Directions for this task:
Find how many lines below mention "proline". Nothing but the number is needed.

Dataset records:

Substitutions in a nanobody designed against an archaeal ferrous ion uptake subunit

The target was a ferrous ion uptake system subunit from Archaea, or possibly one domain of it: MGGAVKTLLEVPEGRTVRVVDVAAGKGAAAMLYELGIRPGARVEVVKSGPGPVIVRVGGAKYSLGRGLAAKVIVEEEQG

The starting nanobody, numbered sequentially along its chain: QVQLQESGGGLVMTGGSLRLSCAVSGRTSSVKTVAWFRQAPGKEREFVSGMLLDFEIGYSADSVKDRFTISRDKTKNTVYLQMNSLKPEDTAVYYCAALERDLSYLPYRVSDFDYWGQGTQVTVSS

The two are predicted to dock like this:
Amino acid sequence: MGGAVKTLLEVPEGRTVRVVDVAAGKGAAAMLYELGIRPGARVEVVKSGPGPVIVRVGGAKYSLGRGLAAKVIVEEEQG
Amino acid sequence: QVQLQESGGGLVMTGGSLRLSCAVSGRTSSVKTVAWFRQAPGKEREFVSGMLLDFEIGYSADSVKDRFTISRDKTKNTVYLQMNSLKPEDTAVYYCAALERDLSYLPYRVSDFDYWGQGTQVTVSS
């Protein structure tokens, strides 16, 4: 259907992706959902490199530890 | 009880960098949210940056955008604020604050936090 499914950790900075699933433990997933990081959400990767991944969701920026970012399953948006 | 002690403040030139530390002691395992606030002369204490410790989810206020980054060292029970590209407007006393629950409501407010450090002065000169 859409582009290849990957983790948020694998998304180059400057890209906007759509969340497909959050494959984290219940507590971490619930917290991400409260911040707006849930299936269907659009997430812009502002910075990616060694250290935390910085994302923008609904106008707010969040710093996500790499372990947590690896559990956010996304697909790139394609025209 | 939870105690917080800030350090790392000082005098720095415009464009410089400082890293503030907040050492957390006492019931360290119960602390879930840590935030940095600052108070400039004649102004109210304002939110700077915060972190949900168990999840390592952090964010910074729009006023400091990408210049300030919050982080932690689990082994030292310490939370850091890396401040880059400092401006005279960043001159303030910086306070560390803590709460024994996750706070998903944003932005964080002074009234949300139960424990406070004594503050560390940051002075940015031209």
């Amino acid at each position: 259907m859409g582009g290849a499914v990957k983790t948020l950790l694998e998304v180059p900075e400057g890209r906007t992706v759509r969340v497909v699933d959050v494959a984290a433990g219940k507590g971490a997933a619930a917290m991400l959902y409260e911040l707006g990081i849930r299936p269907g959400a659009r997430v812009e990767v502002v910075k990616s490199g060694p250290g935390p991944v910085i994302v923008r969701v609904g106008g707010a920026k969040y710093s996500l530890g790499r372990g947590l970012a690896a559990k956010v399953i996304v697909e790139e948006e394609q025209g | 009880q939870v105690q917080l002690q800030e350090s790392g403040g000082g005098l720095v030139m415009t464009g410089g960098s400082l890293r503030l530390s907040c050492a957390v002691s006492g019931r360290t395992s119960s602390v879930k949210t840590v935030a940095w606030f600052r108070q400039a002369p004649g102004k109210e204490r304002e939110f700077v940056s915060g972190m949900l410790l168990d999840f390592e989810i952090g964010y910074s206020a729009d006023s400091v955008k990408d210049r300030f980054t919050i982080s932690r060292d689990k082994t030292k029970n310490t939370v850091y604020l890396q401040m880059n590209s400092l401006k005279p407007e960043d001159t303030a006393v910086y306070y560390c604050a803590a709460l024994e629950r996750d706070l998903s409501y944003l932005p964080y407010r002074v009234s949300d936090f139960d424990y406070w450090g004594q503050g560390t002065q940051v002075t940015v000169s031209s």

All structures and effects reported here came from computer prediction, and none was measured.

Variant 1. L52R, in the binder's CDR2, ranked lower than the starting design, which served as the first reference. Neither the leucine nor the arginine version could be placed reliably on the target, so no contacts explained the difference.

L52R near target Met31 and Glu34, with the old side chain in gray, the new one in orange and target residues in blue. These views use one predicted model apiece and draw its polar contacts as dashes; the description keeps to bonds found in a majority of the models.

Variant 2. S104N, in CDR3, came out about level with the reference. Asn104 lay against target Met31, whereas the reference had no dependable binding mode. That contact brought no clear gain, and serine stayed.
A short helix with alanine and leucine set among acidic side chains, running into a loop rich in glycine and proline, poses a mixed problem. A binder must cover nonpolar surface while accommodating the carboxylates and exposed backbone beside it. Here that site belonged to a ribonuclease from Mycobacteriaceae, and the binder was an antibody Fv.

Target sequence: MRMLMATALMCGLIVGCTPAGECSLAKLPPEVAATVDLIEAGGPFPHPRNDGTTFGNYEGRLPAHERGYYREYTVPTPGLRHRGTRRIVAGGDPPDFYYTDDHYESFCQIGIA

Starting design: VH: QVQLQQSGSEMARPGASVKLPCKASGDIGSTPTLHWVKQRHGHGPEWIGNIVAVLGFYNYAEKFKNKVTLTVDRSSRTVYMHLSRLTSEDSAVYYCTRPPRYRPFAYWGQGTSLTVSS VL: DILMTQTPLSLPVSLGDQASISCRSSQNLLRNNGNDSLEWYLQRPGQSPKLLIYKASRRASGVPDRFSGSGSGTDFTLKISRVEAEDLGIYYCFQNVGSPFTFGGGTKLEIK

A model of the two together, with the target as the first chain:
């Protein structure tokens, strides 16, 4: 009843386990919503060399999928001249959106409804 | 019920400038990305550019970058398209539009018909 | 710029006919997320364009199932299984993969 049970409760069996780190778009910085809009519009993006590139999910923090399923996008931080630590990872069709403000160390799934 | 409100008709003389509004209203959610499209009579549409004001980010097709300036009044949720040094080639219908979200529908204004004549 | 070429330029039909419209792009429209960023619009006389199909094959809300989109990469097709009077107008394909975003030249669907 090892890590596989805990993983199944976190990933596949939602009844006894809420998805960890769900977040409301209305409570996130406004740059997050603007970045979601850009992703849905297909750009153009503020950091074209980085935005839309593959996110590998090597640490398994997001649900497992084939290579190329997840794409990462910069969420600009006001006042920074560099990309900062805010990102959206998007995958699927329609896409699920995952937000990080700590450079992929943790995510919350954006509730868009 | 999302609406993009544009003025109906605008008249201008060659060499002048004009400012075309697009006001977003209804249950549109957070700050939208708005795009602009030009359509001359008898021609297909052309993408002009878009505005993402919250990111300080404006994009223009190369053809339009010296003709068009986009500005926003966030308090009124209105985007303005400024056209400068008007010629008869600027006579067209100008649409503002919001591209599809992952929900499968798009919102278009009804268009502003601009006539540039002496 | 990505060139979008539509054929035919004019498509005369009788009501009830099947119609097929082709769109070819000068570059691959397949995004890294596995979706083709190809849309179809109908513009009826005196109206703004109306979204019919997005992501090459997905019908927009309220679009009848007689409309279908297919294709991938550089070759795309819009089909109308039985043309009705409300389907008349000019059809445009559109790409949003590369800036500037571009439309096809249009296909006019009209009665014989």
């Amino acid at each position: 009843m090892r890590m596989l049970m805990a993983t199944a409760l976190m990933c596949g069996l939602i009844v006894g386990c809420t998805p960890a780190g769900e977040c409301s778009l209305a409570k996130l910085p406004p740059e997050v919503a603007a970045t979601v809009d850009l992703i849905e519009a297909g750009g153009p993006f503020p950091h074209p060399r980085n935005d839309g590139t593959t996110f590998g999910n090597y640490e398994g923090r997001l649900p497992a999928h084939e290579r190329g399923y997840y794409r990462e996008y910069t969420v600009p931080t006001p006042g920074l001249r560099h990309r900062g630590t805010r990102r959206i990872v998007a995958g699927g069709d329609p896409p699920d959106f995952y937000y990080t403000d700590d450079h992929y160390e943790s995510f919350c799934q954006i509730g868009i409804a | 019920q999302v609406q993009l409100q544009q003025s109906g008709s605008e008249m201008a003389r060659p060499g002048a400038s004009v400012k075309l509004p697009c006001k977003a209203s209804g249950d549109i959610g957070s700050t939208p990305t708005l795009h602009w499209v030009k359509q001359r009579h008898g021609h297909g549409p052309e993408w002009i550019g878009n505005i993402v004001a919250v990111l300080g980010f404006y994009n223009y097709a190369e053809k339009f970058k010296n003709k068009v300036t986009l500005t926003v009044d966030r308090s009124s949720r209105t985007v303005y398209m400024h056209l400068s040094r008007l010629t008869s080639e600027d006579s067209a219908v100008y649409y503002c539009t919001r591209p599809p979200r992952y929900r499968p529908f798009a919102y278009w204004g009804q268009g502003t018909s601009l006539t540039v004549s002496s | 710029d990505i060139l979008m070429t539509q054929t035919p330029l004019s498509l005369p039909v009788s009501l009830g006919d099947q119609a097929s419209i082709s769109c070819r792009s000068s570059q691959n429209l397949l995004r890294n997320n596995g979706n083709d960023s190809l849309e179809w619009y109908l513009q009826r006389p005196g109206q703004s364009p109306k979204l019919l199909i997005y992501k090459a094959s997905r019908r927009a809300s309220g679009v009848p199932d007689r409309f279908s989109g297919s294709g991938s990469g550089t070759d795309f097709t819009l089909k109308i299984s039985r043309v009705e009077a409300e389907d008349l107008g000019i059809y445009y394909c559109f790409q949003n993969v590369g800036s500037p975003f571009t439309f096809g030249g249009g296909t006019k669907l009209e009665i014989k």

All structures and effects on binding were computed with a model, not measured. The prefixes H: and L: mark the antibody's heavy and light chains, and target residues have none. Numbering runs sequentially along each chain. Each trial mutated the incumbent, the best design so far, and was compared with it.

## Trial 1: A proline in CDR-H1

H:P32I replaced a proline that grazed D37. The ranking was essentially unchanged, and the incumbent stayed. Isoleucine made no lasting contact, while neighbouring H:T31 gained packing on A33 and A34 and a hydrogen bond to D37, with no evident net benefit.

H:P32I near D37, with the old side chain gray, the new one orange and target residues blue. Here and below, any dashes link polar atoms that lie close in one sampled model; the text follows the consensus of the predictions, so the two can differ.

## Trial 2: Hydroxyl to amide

Your solution:
3